**Problem to solve**
Copy each line below exactly and leave the pictures out.

---------- Data for analysis ----------

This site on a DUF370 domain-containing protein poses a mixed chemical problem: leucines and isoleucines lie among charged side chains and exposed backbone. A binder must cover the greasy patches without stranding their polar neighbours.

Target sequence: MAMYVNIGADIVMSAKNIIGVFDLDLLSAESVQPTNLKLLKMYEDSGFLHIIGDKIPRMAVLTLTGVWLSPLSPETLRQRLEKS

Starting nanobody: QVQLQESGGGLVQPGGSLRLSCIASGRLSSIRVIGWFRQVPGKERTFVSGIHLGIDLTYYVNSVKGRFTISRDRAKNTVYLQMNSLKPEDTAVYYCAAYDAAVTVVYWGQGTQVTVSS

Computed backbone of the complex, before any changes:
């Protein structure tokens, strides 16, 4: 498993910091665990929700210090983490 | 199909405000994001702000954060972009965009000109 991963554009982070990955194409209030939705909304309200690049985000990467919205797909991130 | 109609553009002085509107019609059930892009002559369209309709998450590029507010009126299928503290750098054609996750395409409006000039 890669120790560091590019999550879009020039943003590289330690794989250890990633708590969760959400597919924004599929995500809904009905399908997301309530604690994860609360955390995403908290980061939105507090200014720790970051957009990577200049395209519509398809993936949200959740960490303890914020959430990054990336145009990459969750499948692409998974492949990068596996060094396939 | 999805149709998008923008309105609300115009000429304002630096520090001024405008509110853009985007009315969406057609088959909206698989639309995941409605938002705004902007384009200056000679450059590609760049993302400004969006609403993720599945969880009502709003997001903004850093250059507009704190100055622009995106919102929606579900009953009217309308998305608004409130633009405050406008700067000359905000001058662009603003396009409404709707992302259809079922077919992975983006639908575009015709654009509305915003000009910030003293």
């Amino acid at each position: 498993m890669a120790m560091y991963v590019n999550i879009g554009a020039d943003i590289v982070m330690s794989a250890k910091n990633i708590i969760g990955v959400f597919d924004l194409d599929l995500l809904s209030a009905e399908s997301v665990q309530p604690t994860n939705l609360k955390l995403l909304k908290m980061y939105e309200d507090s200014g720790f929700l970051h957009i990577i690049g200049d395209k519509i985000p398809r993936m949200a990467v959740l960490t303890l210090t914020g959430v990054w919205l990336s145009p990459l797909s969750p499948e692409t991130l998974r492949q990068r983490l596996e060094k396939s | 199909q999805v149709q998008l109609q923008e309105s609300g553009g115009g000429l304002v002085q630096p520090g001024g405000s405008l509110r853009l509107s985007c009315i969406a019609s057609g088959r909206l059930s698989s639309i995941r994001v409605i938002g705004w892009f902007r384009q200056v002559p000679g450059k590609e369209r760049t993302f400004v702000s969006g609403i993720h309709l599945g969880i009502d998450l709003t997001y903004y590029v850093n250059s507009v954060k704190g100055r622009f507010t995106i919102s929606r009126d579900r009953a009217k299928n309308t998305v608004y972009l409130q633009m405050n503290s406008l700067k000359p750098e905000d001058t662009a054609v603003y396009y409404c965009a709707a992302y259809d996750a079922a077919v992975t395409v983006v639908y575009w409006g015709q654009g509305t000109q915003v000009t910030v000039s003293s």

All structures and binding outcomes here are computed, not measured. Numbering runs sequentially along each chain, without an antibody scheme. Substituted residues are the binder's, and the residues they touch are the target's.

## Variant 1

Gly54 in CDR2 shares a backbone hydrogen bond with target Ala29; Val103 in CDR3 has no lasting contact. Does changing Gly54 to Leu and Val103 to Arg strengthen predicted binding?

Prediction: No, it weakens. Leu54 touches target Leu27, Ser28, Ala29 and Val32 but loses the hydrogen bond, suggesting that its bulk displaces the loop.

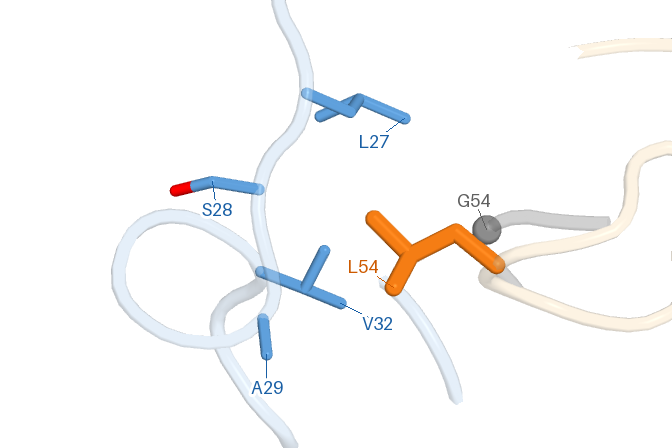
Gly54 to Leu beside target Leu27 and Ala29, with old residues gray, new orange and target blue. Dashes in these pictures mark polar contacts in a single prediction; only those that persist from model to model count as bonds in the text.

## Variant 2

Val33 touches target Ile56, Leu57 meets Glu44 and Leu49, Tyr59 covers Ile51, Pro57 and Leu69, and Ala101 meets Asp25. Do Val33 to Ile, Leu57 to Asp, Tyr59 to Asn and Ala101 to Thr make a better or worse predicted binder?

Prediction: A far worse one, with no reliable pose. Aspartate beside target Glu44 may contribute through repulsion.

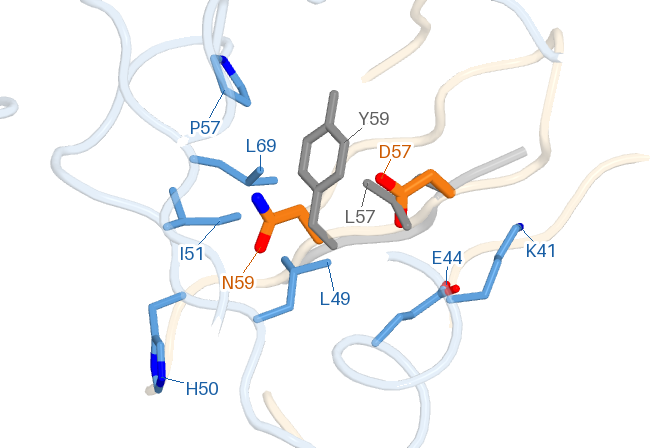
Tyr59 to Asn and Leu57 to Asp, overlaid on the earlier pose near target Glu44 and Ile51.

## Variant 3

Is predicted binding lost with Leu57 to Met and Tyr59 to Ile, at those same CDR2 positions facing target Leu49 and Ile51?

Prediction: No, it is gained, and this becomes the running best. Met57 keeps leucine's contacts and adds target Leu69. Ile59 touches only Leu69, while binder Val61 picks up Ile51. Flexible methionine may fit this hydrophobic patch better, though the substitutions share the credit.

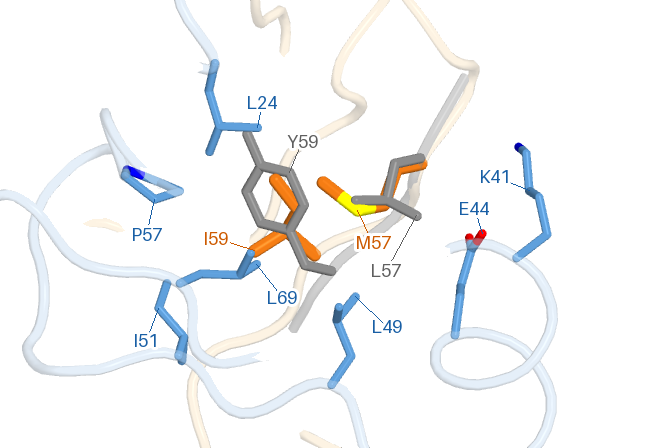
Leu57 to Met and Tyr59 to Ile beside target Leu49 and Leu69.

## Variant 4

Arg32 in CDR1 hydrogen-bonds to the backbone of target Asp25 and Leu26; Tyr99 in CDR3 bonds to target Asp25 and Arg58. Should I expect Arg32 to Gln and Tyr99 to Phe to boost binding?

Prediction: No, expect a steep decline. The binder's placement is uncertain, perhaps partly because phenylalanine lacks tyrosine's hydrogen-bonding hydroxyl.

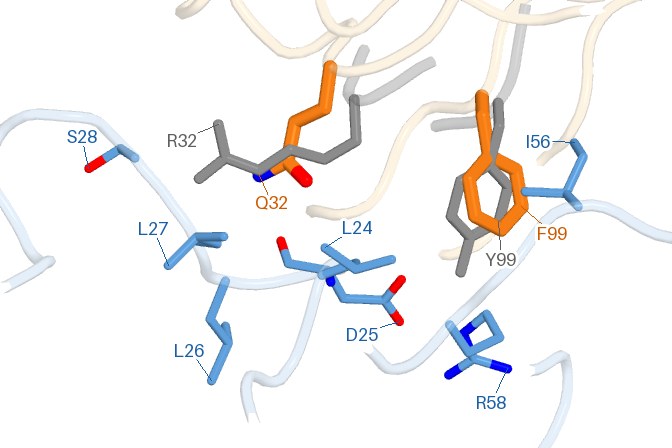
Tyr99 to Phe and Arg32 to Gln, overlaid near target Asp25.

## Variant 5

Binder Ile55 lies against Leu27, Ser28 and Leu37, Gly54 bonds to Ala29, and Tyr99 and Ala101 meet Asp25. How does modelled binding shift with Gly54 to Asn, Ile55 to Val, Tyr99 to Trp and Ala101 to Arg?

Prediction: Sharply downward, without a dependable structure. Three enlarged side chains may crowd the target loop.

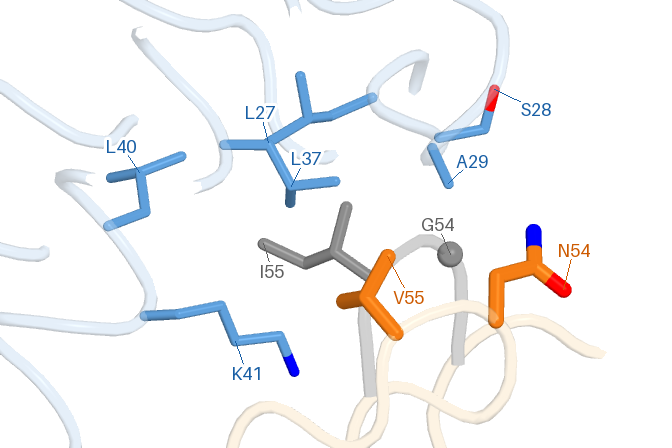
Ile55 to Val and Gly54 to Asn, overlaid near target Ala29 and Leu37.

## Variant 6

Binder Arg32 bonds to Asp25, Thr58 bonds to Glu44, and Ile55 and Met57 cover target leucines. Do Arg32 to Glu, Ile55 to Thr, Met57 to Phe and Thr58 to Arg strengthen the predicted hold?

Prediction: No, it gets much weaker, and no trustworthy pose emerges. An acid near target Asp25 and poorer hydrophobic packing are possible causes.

----------

**Exercise output**
This site on a DUF370 domain-containing protein poses a mixed chemical problem: leucines and isoleucines lie among charged side chains and exposed backbone. A binder must cover the greasy patches without stranding their polar neighbours.

Target sequence: MAMYVNIGADIVMSAKNIIGVFDLDLLSAESVQPTNLKLLKMYEDSGFLHIIGDKIPRMAVLTLTGVWLSPLSPETLRQRLEKS

Starting nanobody: QVQLQESGGGLVQPGGSLRLSCIASGRLSSIRVIGWFRQVPGKERTFVSGIHLGIDLTYYVNSVKGRFTISRDRAKNTVYLQMNSLKPEDTAVYYCAAYDAAVTVVYWGQGTQVTVSS

Computed backbone of the complex, before any changes:
């Protein structure tokens, strides 16, 4: 498993910091665990929700210090983490 | 199909405000994001702000954060972009965009000109 991963554009982070990955194409209030939705909304309200690049985000990467919205797909991130 | 109609553009002085509107019609059930892009002559369209309709998450590029507010009126299928503290750098054609996750395409409006000039 890669120790560091590019999550879009020039943003590289330690794989250890990633708590969760959400597919924004599929995500809904009905399908997301309530604690994860609360955390995403908290980061939105507090200014720790970051957009990577200049395209519509398809993936949200959740960490303890914020959430990054990336145009990459969750499948692409998974492949990068596996060094396939 | 999805149709998008923008309105609300115009000429304002630096520090001024405008509110853009985007009315969406057609088959909206698989639309995941409605938002705004902007384009200056000679450059590609760049993302400004969006609403993720599945969880009502709003997001903004850093250059507009704190100055622009995106919102929606579900009953009217309308998305608004409130633009405050406008700067000359905000001058662009603003396009409404709707992302259809079922077919992975983006639908575009015709654009509305915003000009910030003293």
């Amino acid at each position: 498993m890669a120790m560091y991963v590019n999550i879009g554009a020039d943003i590289v982070m330690s794989a250890k910091n990633i708590i969760g990955v959400f597919d924004l194409d599929l995500l809904s209030a009905e399908s997301v665990q309530p604690t994860n939705l609360k955390l995403l909304k908290m980061y939105e309200d507090s200014g720790f929700l970051h957009i990577i690049g200049d395209k519509i985000p398809r993936m949200a990467v959740l960490t303890l210090t914020g959430v990054w919205l990336s145009p990459l797909s969750p499948e692409t991130l998974r492949q990068r983490l596996e060094k396939s | 199909q999805v149709q998008l109609q923008e309105s609300g553009g115009g000429l304002v002085q630096p520090g001024g405000s405008l509110r853009l509107s985007c009315i969406a019609s057609g088959r909206l059930s698989s639309i995941r994001v409605i938002g705004w892009f902007r384009q200056v002559p000679g450059k590609e369209r760049t993302f400004v702000s969006g609403i993720h309709l599945g969880i009502d998450l709003t997001y903004y590029v850093n250059s507009v954060k704190g100055r622009f507010t995106i919102s929606r009126d579900r009953a009217k299928n309308t998305v608004y972009l409130q633009m405050n503290s406008l700067k000359p750098e905000d001058t662009a054609v603003y396009y409404c965009a709707a992302y259809d996750a079922a077919v992975t395409v983006v639908y575009w409006g015709q654009g509305t000109q915003v000009t910030v000039s003293s």

All structures and binding outcomes here are computed, not measured. Numbering runs sequentially along each chain, without an antibody scheme. Substituted residues are the binder's, and the residues they touch are the target's.

## Variant 1

Gly54 in CDR2 shares a backbone hydrogen bond with target Ala29; Val103 in CDR3 has no lasting contact. Does changing Gly54 to Leu and Val103 to Arg strengthen predicted binding?

Prediction: No, it weakens. Leu54 touches target Leu27, Ser28, Ala29 and Val32 but loses the hydrogen bond, suggesting that its bulk displaces the loop.

Gly54 to Leu beside target Leu27 and Ala29, with old residues gray, new orange and target blue. Dashes in these pictures mark polar contacts in a single prediction; only those that persist from model to model count as bonds in the text.

## Variant 2

Val33 touches target Ile56, Leu57 meets Glu44 and Leu49, Tyr59 covers Ile51, Pro57 and Leu69, and Ala101 meets Asp25. Do Val33 to Ile, Leu57 to Asp, Tyr59 to Asn and Ala101 to Thr make a better or worse predicted binder?

Prediction: A far worse one, with no reliable pose. Aspartate beside target Glu44 may contribute through repulsion.

Tyr59 to Asn and Leu57 to Asp, overlaid on the earlier pose near target Glu44 and Ile51.

## Variant 3

Is predicted binding lost with Leu57 to Met and Tyr59 to Ile, at those same CDR2 positions facing target Leu49 and Ile51?

Prediction: No, it is gained, and this becomes the running best. Met57 keeps leucine's contacts and adds target Leu69. Ile59 touches only Leu69, while binder Val61 picks up Ile51. Flexible methionine may fit this hydrophobic patch better, though the substitutions share the credit.

Leu57 to Met and Tyr59 to Ile beside target Leu49 and Leu69.

## Variant 4

Arg32 in CDR1 hydrogen-bonds to the backbone of target Asp25 and Leu26; Tyr99 in CDR3 bonds to target Asp25 and Arg58. Should I expect Arg32 to Gln and Tyr99 to Phe to boost binding?

Prediction: No, expect a steep decline. The binder's placement is uncertain, perhaps partly because phenylalanine lacks tyrosine's hydrogen-bonding hydroxyl.

Tyr99 to Phe and Arg32 to Gln, overlaid near target Asp25.

## Variant 5

Binder Ile55 lies against Leu27, Ser28 and Leu37, Gly54 bonds to Ala29, and Tyr99 and Ala101 meet Asp25. How does modelled binding shift with Gly54 to Asn, Ile55 to Val, Tyr99 to Trp and Ala101 to Arg?

Prediction: Sharply downward, without a dependable structure. Three enlarged side chains may crowd the target loop.

Ile55 to Val and Gly54 to Asn, overlaid near target Ala29 and Leu37.

## Variant 6

Binder Arg32 bonds to Asp25, Thr58 bonds to Glu44, and Ile55 and Met57 cover target leucines. Do Arg32 to Glu, Ile55 to Thr, Met57 to Phe and Thr58 to Arg strengthen the predicted hold?

Prediction: No, it gets much weaker, and no trustworthy pose emerges. An acid near target Asp25 and poorer hydrophobic packing are possible causes.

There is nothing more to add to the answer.